ONE OF THE NOVELS was titled Heart on the Sleeve. The main character, a girl named Svetla, has a brother called Dmitri and a mother who marries Mr. Stambolof, a mean-natured man. He has “murky brown hair and a nose sharp like a knife.”
The two siblings run away from home and lose one another on the way. They are reunited a few years later. Dmitri recognizes his sister by her heart-shaped necklace—as if she has otherwise become completely unrecognizable in just a few years.
I wasn’t able to finish reading the story. I just browsed here and there.
FOR SOME REASON, nearly all the characters in the stories have foreign names. I seem to have been particularly fond of Hungarian, Romanian, and Bulgarian names. The stories are attempts at romance novels:
“I don’t need your charity,” Nadia hissed in the dim light of a streetlamp.
“Not even my charity?” the man asked, sneering.
Nadia’s cold stare measured him from head to toe.
“You are overestimating your charm,” she said.
SHOULD I CONTINUE? No.
Instead, I will present you with one of the poetry collections I wrote as a teenager.

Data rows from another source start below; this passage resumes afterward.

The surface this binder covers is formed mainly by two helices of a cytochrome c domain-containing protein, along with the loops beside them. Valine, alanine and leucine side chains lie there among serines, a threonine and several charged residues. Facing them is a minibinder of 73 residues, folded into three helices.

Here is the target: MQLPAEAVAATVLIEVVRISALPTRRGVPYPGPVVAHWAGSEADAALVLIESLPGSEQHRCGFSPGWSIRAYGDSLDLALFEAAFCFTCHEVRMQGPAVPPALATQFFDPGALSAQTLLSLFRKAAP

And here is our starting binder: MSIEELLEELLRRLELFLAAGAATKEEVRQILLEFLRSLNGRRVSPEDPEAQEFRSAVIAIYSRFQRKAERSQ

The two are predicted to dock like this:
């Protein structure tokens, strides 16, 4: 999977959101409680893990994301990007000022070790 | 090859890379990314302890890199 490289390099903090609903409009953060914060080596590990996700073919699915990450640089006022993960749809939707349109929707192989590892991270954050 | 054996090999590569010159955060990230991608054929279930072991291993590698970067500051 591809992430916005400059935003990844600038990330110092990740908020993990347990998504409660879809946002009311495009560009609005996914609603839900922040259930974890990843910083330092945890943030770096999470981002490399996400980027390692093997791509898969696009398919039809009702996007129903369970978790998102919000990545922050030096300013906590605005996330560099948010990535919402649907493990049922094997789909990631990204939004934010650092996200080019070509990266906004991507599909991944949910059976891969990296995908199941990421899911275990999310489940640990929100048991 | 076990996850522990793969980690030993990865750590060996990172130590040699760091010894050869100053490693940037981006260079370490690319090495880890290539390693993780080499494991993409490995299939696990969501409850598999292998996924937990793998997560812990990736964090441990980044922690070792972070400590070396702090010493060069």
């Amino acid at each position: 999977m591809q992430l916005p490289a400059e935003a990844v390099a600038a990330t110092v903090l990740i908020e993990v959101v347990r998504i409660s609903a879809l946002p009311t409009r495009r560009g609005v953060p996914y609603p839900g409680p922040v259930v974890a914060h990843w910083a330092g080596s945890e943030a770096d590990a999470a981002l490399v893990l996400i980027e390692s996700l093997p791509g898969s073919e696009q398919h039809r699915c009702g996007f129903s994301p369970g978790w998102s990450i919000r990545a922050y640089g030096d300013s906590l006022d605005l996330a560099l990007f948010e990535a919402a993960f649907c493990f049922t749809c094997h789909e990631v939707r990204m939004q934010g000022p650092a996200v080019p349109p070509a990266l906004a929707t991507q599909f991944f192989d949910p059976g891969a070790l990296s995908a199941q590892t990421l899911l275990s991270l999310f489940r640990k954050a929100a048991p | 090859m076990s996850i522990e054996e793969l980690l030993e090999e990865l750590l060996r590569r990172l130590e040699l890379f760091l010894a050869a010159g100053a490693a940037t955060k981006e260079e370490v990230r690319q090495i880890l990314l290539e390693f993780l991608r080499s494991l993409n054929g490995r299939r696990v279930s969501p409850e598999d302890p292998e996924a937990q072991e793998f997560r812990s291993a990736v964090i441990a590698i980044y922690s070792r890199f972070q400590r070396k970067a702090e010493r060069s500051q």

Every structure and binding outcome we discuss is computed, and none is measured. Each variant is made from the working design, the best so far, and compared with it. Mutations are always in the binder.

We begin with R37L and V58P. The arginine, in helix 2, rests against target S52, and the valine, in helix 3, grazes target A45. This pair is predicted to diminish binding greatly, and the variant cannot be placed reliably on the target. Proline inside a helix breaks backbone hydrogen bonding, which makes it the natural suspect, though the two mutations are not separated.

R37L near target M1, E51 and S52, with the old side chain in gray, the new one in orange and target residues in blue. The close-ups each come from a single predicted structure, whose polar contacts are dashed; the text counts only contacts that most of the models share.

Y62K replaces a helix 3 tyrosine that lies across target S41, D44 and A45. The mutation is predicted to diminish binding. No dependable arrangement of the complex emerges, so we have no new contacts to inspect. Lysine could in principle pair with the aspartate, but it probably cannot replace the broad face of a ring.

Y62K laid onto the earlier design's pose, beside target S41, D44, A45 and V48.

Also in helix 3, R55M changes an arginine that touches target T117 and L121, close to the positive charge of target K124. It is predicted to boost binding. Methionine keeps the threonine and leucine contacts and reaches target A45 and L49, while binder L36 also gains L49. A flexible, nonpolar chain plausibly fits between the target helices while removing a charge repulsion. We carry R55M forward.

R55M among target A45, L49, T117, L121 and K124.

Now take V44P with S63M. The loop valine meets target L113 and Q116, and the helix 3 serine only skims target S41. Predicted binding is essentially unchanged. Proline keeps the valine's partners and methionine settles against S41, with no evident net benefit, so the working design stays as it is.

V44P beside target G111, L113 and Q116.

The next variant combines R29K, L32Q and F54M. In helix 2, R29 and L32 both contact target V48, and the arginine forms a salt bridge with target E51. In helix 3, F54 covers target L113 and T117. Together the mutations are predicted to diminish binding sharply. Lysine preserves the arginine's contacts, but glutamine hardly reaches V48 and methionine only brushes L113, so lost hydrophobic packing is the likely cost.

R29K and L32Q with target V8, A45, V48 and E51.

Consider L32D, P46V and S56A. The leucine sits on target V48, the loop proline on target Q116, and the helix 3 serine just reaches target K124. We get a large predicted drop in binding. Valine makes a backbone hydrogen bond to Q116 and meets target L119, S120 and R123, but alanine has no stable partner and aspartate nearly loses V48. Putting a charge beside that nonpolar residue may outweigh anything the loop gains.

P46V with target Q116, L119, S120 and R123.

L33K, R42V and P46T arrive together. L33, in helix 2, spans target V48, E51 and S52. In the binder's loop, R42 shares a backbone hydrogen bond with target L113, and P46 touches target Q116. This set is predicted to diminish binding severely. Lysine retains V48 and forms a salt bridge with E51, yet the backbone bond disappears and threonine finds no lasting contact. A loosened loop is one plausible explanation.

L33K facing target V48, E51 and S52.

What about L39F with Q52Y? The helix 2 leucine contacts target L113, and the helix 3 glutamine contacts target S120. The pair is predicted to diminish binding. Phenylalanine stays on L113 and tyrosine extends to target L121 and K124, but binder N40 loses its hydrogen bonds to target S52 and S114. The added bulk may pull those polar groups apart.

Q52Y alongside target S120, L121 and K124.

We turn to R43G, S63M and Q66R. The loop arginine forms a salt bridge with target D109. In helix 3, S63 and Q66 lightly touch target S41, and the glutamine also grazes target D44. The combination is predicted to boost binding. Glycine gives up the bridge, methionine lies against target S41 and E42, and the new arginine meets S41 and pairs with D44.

The collection is aptly and unaffectedly called Poems, and the main piece is titled “You don’t know.”
I desperately tried to find signs of budding literary inclinations in my first efforts, but found only a few. I liked “beds of rainbows” in one of my early poems and may actually use it later—although I’m not sure about “beds.”
Anyway, thank you, my adolescent alter ego.